(Beginning of PROVIDED ENTRIES)

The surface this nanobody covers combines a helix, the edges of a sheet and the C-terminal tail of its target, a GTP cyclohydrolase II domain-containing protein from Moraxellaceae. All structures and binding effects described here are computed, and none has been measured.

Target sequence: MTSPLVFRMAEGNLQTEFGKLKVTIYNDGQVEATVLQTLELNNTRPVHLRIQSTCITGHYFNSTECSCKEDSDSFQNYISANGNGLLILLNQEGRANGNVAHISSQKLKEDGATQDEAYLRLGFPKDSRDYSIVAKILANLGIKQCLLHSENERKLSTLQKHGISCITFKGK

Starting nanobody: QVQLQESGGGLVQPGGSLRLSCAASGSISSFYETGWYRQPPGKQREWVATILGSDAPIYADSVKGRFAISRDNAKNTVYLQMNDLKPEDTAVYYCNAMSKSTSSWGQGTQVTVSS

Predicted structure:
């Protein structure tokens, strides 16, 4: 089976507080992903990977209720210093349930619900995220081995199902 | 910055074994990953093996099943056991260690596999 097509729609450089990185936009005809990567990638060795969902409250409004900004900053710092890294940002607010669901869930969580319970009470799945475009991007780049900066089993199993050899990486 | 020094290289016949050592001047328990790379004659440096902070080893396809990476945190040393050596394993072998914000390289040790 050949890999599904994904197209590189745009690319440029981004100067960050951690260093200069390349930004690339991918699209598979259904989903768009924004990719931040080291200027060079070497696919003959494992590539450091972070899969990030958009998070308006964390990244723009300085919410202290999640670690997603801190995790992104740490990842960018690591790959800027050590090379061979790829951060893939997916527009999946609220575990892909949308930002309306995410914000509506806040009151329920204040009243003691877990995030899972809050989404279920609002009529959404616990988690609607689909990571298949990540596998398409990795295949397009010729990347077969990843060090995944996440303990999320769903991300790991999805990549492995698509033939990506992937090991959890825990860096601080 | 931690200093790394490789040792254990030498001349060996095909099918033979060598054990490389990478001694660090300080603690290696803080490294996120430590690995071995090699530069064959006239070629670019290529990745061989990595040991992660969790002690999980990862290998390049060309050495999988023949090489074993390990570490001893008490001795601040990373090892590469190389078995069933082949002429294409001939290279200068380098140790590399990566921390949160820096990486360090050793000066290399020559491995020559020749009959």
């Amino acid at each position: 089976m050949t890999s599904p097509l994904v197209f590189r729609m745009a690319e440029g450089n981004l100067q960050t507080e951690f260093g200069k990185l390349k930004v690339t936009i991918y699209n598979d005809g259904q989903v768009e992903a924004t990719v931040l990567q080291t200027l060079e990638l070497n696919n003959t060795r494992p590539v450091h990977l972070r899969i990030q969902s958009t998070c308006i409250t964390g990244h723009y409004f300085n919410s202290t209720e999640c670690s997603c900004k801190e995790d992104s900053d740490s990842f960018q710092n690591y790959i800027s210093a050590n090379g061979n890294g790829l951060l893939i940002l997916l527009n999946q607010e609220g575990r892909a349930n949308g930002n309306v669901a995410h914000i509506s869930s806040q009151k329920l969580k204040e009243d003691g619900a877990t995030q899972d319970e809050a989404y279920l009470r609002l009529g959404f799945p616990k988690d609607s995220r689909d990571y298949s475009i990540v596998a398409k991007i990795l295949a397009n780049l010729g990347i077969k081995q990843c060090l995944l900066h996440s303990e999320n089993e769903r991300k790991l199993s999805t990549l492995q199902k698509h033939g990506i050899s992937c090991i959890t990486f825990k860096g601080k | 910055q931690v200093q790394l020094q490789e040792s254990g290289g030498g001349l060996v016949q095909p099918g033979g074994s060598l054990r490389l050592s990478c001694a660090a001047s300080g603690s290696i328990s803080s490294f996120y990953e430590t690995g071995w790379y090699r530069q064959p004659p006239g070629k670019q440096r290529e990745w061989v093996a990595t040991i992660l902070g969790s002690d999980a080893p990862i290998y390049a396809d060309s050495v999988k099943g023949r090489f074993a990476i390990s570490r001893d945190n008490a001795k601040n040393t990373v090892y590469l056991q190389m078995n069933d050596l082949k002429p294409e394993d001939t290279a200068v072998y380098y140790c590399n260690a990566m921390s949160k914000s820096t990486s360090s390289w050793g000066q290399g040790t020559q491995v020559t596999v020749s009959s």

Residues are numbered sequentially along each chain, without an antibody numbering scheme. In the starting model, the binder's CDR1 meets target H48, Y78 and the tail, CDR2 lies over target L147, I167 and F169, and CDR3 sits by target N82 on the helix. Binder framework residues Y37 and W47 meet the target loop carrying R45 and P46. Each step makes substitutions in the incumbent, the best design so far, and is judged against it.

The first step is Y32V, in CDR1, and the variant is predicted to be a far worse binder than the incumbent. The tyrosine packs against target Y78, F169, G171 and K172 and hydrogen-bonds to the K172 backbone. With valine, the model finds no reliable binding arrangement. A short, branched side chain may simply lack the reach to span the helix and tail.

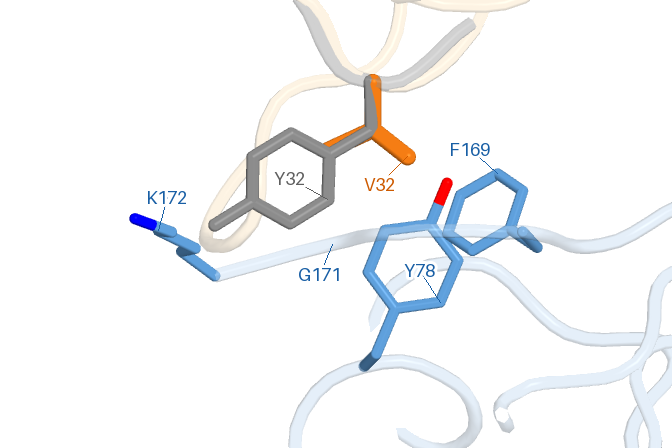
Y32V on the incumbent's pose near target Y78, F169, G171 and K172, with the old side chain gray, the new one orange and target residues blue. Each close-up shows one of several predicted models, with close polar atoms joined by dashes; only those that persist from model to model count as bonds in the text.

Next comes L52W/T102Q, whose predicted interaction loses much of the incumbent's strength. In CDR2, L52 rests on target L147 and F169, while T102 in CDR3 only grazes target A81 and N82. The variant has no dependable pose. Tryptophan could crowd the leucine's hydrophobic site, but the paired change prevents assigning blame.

(End of PROVIDED ENTRIES)

BRIEF >> In this exercise, set down all of the data exactly, without the pictures.

WRITTEN SOLUTION >>
The surface this nanobody covers combines a helix, the edges of a sheet and the C-terminal tail of its target, a GTP cyclohydrolase II domain-containing protein from Moraxellaceae. All structures and binding effects described here are computed, and none has been measured.

Target sequence: MTSPLVFRMAEGNLQTEFGKLKVTIYNDGQVEATVLQTLELNNTRPVHLRIQSTCITGHYFNSTECSCKEDSDSFQNYISANGNGLLILLNQEGRANGNVAHISSQKLKEDGATQDEAYLRLGFPKDSRDYSIVAKILANLGIKQCLLHSENERKLSTLQKHGISCITFKGK

Starting nanobody: QVQLQESGGGLVQPGGSLRLSCAASGSISSFYETGWYRQPPGKQREWVATILGSDAPIYADSVKGRFAISRDNAKNTVYLQMNDLKPEDTAVYYCNAMSKSTSSWGQGTQVTVSS

Predicted structure:
């Protein structure tokens, strides 16, 4: 089976507080992903990977209720210093349930619900995220081995199902 | 910055074994990953093996099943056991260690596999 097509729609450089990185936009005809990567990638060795969902409250409004900004900053710092890294940002607010669901869930969580319970009470799945475009991007780049900066089993199993050899990486 | 020094290289016949050592001047328990790379004659440096902070080893396809990476945190040393050596394993072998914000390289040790 050949890999599904994904197209590189745009690319440029981004100067960050951690260093200069390349930004690339991918699209598979259904989903768009924004990719931040080291200027060079070497696919003959494992590539450091972070899969990030958009998070308006964390990244723009300085919410202290999640670690997603801190995790992104740490990842960018690591790959800027050590090379061979790829951060893939997916527009999946609220575990892909949308930002309306995410914000509506806040009151329920204040009243003691877990995030899972809050989404279920609002009529959404616990988690609607689909990571298949990540596998398409990795295949397009010729990347077969990843060090995944996440303990999320769903991300790991999805990549492995698509033939990506992937090991959890825990860096601080 | 931690200093790394490789040792254990030498001349060996095909099918033979060598054990490389990478001694660090300080603690290696803080490294996120430590690995071995090699530069064959006239070629670019290529990745061989990595040991992660969790002690999980990862290998390049060309050495999988023949090489074993390990570490001893008490001795601040990373090892590469190389078995069933082949002429294409001939290279200068380098140790590399990566921390949160820096990486360090050793000066290399020559491995020559020749009959």
């Amino acid at each position: 089976m050949t890999s599904p097509l994904v197209f590189r729609m745009a690319e440029g450089n981004l100067q960050t507080e951690f260093g200069k990185l390349k930004v690339t936009i991918y699209n598979d005809g259904q989903v768009e992903a924004t990719v931040l990567q080291t200027l060079e990638l070497n696919n003959t060795r494992p590539v450091h990977l972070r899969i990030q969902s958009t998070c308006i409250t964390g990244h723009y409004f300085n919410s202290t209720e999640c670690s997603c900004k801190e995790d992104s900053d740490s990842f960018q710092n690591y790959i800027s210093a050590n090379g061979n890294g790829l951060l893939i940002l997916l527009n999946q607010e609220g575990r892909a349930n949308g930002n309306v669901a995410h914000i509506s869930s806040q009151k329920l969580k204040e009243d003691g619900a877990t995030q899972d319970e809050a989404y279920l009470r609002l009529g959404f799945p616990k988690d609607s995220r689909d990571y298949s475009i990540v596998a398409k991007i990795l295949a397009n780049l010729g990347i077969k081995q990843c060090l995944l900066h996440s303990e999320n089993e769903r991300k790991l199993s999805t990549l492995q199902k698509h033939g990506i050899s992937c090991i959890t990486f825990k860096g601080k | 910055q931690v200093q790394l020094q490789e040792s254990g290289g030498g001349l060996v016949q095909p099918g033979g074994s060598l054990r490389l050592s990478c001694a660090a001047s300080g603690s290696i328990s803080s490294f996120y990953e430590t690995g071995w790379y090699r530069q064959p004659p006239g070629k670019q440096r290529e990745w061989v093996a990595t040991i992660l902070g969790s002690d999980a080893p990862i290998y390049a396809d060309s050495v999988k099943g023949r090489f074993a990476i390990s570490r001893d945190n008490a001795k601040n040393t990373v090892y590469l056991q190389m078995n069933d050596l082949k002429p294409e394993d001939t290279a200068v072998y380098y140790c590399n260690a990566m921390s949160k914000s820096t990486s360090s390289w050793g000066q290399g040790t020559q491995v020559t596999v020749s009959s």

Residues are numbered sequentially along each chain, without an antibody numbering scheme. In the starting model, the binder's CDR1 meets target H48, Y78 and the tail, CDR2 lies over target L147, I167 and F169, and CDR3 sits by target N82 on the helix. Binder framework residues Y37 and W47 meet the target loop carrying R45 and P46. Each step makes substitutions in the incumbent, the best design so far, and is judged against it.

The first step is Y32V, in CDR1, and the variant is predicted to be a far worse binder than the incumbent. The tyrosine packs against target Y78, F169, G171 and K172 and hydrogen-bonds to the K172 backbone. With valine, the model finds no reliable binding arrangement. A short, branched side chain may simply lack the reach to span the helix and tail.

Y32V on the incumbent's pose near target Y78, F169, G171 and K172, with the old side chain gray, the new one orange and target residues blue. Each close-up shows one of several predicted models, with close polar atoms joined by dashes; only those that persist from model to model count as bonds in the text.

Next comes L52W/T102Q, whose predicted interaction loses much of the incumbent's strength. In CDR2, L52 rests on target L147 and F169, while T102 in CDR3 only grazes target A81 and N82. The variant has no dependable pose. Tryptophan could crowd the leucine's hydrophobic site, but the paired change prevents assigning blame.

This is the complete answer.